_Work to be completed_
The required output is a word-for-word restatement of the material below, from the line with "Y106F/R107S near target" through its last line, inclusive.

_Provided entries_
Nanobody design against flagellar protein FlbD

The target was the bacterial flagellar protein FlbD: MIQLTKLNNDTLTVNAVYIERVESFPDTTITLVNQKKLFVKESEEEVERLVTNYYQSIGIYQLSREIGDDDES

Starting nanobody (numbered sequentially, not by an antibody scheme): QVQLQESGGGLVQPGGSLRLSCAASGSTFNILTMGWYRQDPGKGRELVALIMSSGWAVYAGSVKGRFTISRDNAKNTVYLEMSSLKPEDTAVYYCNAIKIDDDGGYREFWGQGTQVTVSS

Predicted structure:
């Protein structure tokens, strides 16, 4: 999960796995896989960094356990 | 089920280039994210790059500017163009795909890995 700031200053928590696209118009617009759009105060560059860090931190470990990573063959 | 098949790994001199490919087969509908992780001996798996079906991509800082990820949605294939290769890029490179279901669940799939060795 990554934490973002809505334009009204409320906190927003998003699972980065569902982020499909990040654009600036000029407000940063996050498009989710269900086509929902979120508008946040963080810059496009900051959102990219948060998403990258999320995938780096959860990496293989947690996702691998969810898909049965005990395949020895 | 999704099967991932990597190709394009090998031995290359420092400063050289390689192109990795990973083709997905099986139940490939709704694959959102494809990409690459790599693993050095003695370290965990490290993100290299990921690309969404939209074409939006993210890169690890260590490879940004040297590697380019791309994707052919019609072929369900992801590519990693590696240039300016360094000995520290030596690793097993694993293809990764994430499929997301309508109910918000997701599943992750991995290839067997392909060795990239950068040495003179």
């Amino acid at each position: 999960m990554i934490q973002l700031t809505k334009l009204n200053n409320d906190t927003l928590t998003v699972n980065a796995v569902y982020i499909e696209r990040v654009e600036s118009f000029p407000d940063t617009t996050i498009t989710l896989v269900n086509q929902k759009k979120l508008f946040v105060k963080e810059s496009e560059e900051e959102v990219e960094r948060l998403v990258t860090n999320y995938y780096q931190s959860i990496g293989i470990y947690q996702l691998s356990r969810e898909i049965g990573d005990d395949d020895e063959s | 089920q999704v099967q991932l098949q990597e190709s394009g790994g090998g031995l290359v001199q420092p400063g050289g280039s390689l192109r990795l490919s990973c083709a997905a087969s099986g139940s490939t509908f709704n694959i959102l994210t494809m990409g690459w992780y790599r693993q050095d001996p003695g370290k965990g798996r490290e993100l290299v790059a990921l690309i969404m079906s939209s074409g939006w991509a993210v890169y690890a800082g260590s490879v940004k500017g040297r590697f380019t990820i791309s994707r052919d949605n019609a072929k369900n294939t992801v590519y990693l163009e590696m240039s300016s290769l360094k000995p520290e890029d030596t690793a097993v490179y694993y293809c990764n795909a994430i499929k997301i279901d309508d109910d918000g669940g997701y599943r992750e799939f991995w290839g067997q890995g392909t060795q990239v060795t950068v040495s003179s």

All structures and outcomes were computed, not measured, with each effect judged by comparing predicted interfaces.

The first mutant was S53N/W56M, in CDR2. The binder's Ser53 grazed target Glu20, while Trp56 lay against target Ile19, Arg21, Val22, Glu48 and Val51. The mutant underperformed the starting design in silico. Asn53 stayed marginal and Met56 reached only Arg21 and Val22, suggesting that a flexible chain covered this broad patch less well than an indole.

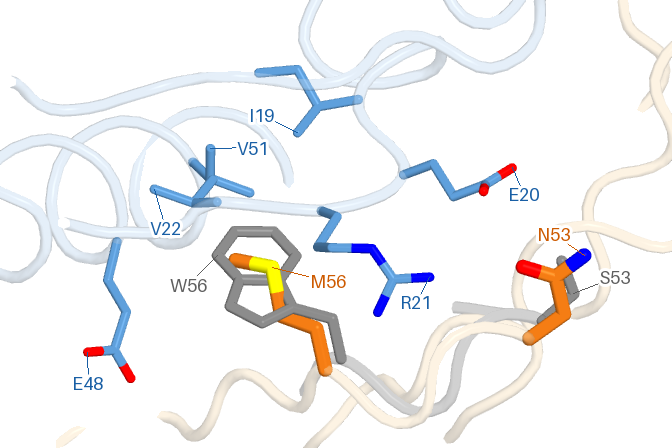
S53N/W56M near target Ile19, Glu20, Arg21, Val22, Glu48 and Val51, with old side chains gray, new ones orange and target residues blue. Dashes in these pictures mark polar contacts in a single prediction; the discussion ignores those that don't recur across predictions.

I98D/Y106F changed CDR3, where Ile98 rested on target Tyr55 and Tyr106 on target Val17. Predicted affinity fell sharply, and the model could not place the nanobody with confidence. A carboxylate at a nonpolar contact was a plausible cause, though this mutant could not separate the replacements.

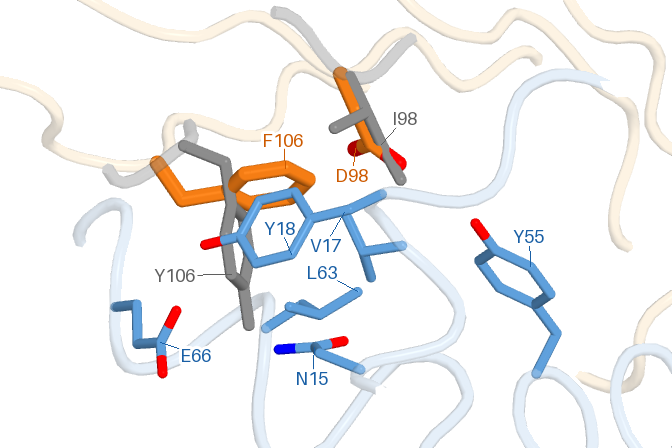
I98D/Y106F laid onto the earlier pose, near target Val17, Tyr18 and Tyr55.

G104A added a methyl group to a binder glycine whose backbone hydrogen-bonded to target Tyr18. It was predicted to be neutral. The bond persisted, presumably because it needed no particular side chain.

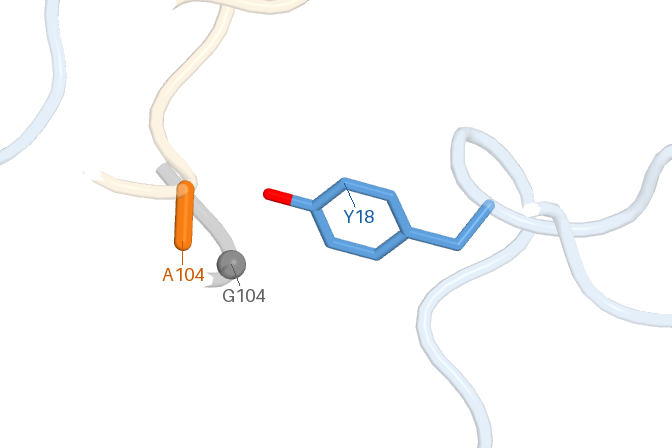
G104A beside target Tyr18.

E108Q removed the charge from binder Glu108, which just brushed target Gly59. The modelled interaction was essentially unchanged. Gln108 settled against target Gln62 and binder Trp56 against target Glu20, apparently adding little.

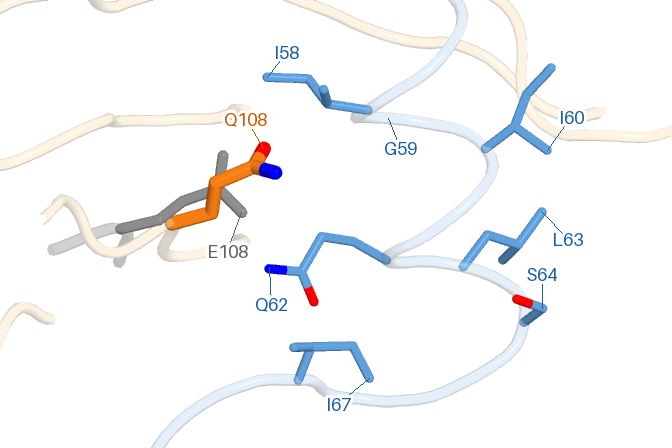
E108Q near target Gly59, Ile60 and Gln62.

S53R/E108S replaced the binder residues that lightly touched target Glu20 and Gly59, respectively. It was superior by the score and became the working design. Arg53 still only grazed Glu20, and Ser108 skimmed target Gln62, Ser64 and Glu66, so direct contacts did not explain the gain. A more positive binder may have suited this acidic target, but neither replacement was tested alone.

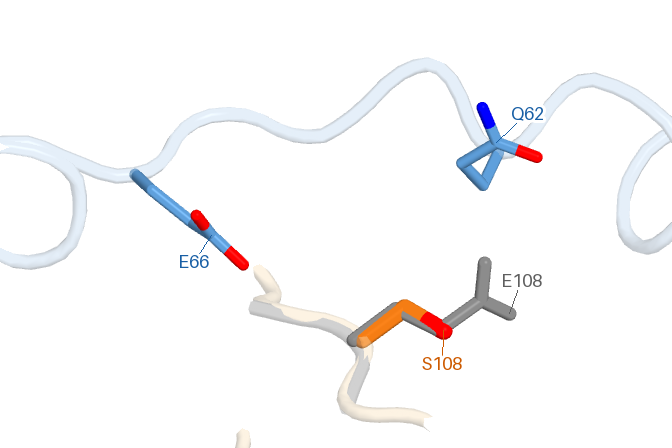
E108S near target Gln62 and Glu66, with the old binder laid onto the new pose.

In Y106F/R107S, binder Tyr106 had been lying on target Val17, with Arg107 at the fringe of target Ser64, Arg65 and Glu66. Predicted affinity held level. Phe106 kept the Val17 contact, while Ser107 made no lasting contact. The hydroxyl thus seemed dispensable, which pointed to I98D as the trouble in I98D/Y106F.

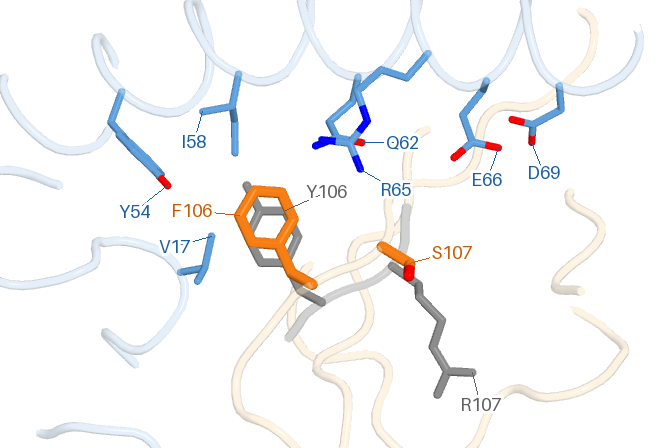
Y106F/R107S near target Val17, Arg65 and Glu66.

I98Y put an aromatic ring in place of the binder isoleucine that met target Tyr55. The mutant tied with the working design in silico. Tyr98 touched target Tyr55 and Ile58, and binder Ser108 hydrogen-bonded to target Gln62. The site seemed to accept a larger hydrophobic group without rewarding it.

_Output for this task_
Y106F/R107S near target Val17, Arg65 and Glu66.

I98Y put an aromatic ring in place of the binder isoleucine that met target Tyr55. The mutant tied with the working design in silico. Tyr98 touched target Tyr55 and Ile58, and binder Ser108 hydrogen-bonded to target Gln62. The site seemed to accept a larger hydrophobic group without rewarding it.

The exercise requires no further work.